Я старалась говорить спокойно, но сама я еле сдерживала рыдания. Я должна быть сильной и не показывать никому, как мне плохо. Они все еще настрадаются, им уже трудно. А я ненавижу их всех – маму, подругу, врачей – за то, что они видят во мне лишь кусок мяса, проживающий свои последние месяцы. Я хочу, чтобы они видели во мне меня. Наверное, поэтому я не рассказала почти никому о своей болезни. Я собираюсь просто жить, сколько успею; я хочу, чтобы все было как всегда – никто и не должен меня жалеть. Я не сдаюсь, просто собираюсь бороться по-другому.
Оказалось, жить как всегда трудно, когда знаешь, что ?как всегда? - это лишь обман. Во время моего последнего посещения невропатолога, он выписал мне несколько препаратов, которые должны были оттянуть момент Х и смягчить проявления роста опухоли. После этого я вернулась домой, думая, что бы сделала бы я, если бы была здорова. И ничего не смогла придумать, я забыла о том времени, словно его и не было. Следующая неделя была одной из самых долгих в моей жизни. И самой бесполезной и однообразной. Я не выходила из дома, только переключая бездумно каналы, выпивала таблетки по часам и ждала чего-то. Ждала, что проснусь, и все это окажется лишь сном, ночным жутко правдоподобным кошмаром.
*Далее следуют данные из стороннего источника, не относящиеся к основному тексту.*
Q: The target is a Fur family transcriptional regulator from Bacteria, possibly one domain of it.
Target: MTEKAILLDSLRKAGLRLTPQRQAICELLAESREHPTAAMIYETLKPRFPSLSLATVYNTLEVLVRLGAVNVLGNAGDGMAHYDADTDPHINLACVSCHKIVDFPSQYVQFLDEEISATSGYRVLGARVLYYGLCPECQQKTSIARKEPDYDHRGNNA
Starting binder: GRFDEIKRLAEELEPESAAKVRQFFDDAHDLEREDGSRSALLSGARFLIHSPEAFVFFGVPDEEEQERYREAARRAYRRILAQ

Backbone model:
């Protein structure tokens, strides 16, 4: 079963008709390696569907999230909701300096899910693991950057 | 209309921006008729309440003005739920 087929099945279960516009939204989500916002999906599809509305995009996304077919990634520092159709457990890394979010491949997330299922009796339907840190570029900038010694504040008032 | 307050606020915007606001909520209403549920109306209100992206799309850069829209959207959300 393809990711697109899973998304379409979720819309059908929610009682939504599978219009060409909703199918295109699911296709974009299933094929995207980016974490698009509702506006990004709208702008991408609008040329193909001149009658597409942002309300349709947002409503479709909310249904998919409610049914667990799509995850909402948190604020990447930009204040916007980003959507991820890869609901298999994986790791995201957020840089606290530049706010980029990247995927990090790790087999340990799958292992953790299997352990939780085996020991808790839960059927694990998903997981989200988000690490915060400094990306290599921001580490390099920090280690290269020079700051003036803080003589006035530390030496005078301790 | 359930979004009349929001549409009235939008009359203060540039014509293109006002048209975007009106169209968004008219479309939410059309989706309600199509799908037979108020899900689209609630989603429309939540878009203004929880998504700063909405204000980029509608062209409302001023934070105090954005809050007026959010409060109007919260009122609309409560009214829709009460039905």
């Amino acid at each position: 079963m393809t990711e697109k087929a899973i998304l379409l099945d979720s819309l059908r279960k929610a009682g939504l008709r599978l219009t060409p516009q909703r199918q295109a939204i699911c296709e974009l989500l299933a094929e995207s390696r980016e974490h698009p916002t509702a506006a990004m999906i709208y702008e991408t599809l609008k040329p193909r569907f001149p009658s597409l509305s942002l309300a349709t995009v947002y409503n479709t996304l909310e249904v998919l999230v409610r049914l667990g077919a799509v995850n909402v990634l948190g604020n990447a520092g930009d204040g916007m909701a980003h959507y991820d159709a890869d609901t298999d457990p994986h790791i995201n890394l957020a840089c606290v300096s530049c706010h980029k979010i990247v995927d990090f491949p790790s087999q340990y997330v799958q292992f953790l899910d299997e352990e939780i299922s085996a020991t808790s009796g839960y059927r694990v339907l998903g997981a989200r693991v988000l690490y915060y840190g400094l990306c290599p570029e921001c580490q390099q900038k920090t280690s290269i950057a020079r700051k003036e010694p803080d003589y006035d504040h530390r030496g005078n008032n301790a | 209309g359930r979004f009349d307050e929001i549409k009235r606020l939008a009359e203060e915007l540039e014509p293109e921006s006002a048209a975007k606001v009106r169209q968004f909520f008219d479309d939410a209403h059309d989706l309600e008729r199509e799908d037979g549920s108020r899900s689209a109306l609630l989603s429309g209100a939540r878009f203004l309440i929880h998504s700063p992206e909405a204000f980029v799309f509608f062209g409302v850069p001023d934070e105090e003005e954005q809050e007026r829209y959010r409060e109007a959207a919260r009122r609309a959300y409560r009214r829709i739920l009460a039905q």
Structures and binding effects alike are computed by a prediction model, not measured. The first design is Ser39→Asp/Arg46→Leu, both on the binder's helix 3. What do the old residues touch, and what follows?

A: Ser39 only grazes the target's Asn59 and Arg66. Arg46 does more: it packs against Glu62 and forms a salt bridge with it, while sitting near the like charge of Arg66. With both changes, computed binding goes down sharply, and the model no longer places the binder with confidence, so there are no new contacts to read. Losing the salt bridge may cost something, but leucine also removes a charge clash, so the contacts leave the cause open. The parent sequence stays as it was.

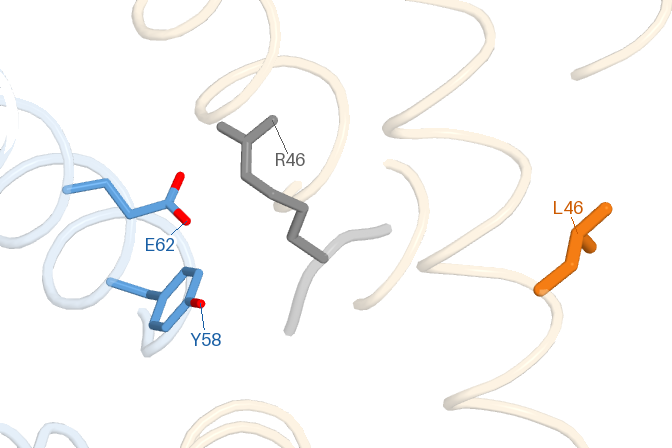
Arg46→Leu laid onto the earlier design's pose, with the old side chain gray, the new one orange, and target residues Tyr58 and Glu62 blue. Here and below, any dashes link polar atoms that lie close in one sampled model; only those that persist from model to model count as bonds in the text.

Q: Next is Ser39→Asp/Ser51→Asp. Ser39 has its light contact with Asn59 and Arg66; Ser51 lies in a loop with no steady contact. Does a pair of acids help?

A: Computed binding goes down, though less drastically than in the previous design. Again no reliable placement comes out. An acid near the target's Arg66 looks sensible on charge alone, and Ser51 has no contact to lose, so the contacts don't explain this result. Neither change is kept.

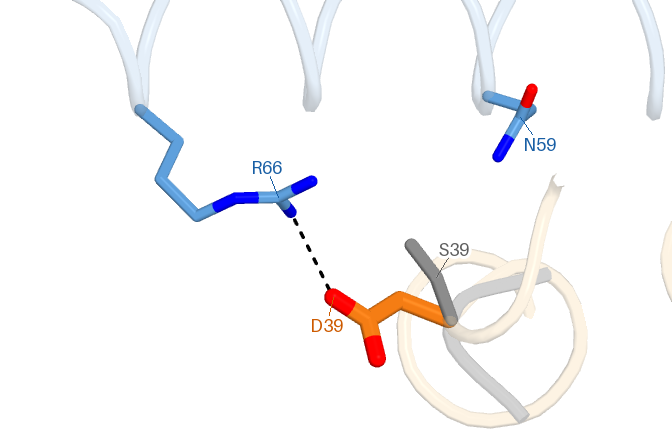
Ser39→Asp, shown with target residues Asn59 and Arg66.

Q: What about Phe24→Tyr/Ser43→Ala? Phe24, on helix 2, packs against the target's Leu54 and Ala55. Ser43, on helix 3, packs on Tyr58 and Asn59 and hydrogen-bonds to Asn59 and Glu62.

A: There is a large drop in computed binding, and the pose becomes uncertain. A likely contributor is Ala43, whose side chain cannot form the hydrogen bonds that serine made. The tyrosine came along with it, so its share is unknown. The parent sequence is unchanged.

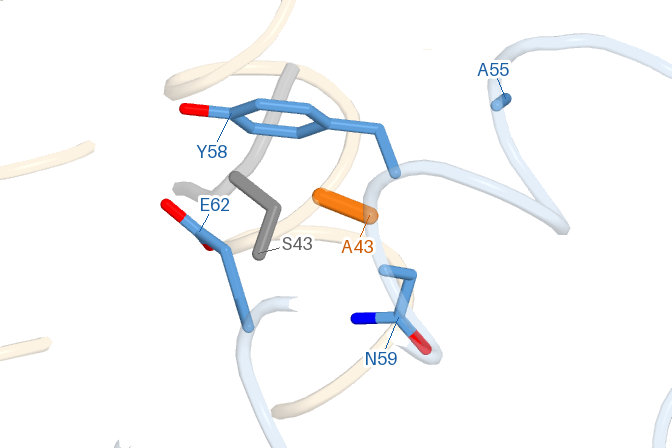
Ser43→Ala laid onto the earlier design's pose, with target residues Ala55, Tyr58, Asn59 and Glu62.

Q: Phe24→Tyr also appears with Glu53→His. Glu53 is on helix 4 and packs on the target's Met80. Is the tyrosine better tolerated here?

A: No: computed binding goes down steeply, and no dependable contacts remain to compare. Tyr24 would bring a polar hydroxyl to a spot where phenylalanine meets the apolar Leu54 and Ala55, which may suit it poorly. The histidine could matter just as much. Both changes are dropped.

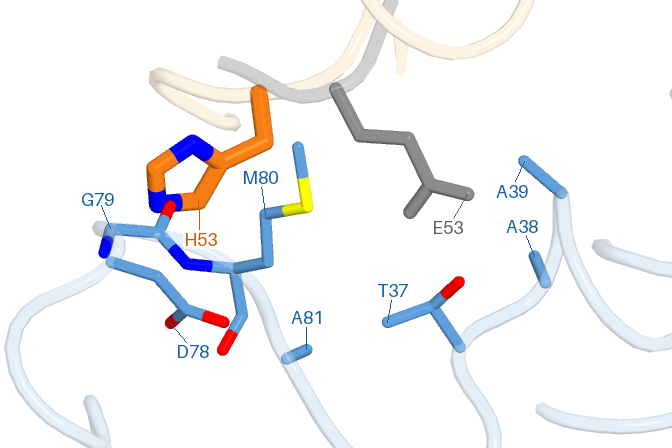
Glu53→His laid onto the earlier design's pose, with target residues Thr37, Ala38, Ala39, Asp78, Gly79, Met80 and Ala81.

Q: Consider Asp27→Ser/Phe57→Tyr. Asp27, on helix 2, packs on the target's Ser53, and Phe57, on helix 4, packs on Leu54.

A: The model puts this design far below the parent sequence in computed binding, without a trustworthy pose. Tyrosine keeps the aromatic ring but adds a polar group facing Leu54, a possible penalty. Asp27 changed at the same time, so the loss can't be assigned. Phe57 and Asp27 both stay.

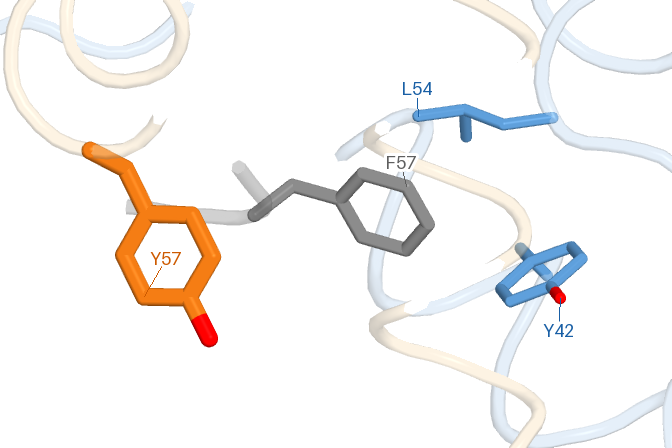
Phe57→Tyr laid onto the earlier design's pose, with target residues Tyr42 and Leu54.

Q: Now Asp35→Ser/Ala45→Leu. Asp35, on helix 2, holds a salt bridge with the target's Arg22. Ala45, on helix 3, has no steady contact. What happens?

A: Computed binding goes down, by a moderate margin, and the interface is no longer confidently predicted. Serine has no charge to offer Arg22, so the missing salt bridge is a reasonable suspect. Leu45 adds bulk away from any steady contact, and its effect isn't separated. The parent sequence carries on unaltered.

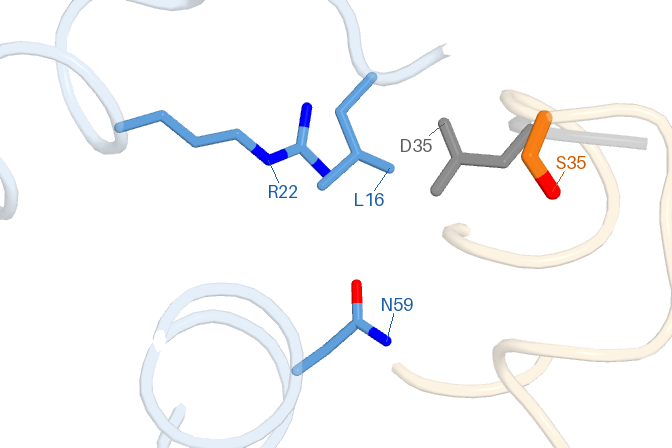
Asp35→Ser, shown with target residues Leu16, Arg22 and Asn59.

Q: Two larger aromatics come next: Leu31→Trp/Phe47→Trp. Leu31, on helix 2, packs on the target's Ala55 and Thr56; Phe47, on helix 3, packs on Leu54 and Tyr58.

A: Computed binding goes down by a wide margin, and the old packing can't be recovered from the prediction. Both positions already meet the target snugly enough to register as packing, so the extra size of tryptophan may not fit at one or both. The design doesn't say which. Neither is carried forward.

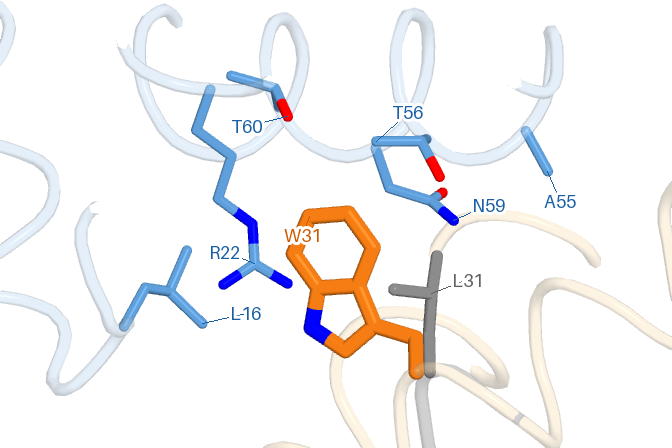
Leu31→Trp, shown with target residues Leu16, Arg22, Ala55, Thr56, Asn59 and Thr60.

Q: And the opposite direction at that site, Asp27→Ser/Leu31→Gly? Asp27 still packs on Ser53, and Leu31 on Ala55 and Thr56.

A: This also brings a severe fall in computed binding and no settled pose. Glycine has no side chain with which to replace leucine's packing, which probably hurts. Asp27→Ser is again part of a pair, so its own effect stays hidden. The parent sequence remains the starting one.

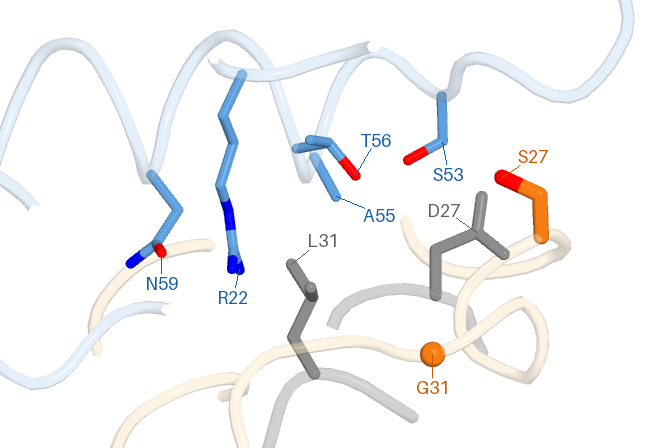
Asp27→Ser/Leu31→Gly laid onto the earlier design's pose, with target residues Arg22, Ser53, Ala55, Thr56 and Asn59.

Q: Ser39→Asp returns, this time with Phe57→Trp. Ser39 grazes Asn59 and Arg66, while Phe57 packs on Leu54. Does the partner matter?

(Я до сих пор на это надеюсь.)В начале второй недели моего добровольного заточения, когда жалеть себя надоело, и понимание уходящего времени стукнуло по голове чугунным молотком, явив перед глазами мультяшную картинку огромных песочных часов, я проснулась. Но не так, как мечтала, даже лучше. Если уж мне и запланировано свидание со смертью через несколько месяцев, то надо к нему как следует подготовиться. Многие шутят, что если бы были точно уверены в дате конца света, то за день или два до этого потратили бы все деньги, объелись бы шоколадом и со счастливой улыбкой под драматичную музыку пошли бы встречать апокалипсис. Так вот я точно знаю, когда наступит мой.